Creative Science, Robust Technology
“LGR is about building that space where creative science is partnered with the development of robust technology that will help develop tomorrow’s drugs,” Doudna said in a statement. “I think we’re going to be able to do science that none of us can even imagine today.”
LGR will also be a resource for investigators at UC Berkeley and UCSF, who will be able to access and use its technology to answer their own biomedical or other biological questions, as well as develop new tools that explore how genes work.
“One of our key goals is to advance the field overall and make these tools as broadly available as possible. The LGR screening center will enable labs at UCSF and Berkeley, and having access to it will give our scientists opportunities to advance their research in ways that would be very hard for them to do in their own labs,” Weissman stated.
Weissman’s lab has developed a modified version of CRISPR technology, CRISPRa, which was shown last year to reverse genetic forms of severe obesity in two different mouse models, without genome editing. CRISPRa uses the CRISPR guidance system to target a particular gene sequence, but instead of using Cas enzymes as molecular scissors to cut out and repair or replace sequences, the technology amplifies existing gene activity to ramp up protein production
At LGR, tools that are developed there will be described in published papers, subject to intellectual property provisions, and will be available for use by other academic and non-profit labs, GSK and UC said.
A Joint Steering Committee with equitable representation by UC and GSK representatives will oversee the partners’ collaboration, with additional joint sub-committees covering patents, scientific management, and project management. Doudna and Weissman will be members of the Joint Steering Committee, together with GSK’s new head of functional genomics, Chris Miller, Ph.D., who recently joined the company from AbbVie.

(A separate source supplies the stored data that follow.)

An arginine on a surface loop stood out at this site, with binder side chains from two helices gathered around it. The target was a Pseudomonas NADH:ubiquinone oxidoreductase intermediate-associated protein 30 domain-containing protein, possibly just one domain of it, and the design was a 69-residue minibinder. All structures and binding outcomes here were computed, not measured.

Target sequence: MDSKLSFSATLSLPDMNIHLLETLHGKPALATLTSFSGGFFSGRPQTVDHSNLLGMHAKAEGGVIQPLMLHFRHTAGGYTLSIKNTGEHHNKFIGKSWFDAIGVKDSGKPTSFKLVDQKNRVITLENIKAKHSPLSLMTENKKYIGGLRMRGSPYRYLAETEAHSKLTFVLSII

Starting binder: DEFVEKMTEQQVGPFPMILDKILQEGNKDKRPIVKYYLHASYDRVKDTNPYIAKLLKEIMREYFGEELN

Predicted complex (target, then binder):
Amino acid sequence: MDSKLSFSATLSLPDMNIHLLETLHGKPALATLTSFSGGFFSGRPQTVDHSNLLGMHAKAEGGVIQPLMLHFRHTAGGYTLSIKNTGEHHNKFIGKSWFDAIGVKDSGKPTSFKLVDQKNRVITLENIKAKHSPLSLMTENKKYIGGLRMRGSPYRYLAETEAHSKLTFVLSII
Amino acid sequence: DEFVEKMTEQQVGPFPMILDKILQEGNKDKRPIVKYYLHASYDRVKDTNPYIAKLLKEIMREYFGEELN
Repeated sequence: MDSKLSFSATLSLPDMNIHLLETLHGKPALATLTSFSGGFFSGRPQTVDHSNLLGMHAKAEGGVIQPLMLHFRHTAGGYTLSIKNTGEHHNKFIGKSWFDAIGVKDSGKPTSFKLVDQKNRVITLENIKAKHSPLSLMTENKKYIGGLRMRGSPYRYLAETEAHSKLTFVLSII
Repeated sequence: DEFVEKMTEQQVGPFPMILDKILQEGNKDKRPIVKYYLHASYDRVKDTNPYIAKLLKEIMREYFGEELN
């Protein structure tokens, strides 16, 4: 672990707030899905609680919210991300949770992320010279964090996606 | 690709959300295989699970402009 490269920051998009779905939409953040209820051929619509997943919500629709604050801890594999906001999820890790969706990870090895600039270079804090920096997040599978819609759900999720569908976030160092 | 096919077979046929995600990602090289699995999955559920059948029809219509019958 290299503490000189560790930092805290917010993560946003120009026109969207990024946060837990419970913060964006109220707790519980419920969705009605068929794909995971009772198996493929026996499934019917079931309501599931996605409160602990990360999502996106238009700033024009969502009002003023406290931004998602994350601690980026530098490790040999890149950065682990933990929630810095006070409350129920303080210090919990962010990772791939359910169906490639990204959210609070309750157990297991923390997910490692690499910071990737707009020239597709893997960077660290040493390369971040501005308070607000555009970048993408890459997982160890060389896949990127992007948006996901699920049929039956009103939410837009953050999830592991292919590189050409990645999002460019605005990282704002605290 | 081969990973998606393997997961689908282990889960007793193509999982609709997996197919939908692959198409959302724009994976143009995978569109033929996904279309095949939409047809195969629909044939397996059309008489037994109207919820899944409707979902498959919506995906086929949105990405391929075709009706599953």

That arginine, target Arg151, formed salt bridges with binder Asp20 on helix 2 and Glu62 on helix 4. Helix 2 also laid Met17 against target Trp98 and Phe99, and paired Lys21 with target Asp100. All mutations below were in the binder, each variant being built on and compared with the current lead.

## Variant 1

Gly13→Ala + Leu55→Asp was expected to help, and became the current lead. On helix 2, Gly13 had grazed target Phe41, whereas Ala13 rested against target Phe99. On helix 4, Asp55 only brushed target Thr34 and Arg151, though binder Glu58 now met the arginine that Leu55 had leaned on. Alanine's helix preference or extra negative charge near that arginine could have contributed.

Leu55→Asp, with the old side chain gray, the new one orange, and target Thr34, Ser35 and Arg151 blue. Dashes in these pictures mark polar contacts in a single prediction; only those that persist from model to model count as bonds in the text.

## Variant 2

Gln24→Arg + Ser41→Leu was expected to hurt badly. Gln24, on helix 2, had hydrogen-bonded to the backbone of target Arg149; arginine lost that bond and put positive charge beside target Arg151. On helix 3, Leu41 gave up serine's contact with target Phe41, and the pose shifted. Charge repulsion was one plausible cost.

LGR will build on the work of:
- UC’s Innovative Genomics Institute (IGI), a separate UC Berkeley/UCSF nonprofit research center co-directed by Doudna and Weissman, whose mission is to use CRISPR to improve public health. IGI was among institutions whose researchers in April published a study detailing a new universally applicable approach for unbiased identification of off-targets in CRISPR-Cas9.
- GSK’s existing collaborations with genetic information partners—notably direct-to-consumer test developer 23andMe, which last year received a $300 million investment from GSK under a collaboration also designed to speed up therapy development by using genetic data to identify new drug targets.
“With the expertise of Jennifer and Jonathan helping to steer the LGR, I am confident the lab will significantly advance our scientific understanding of the relationship between genes and disease to help find better medicines faster,” Barron added.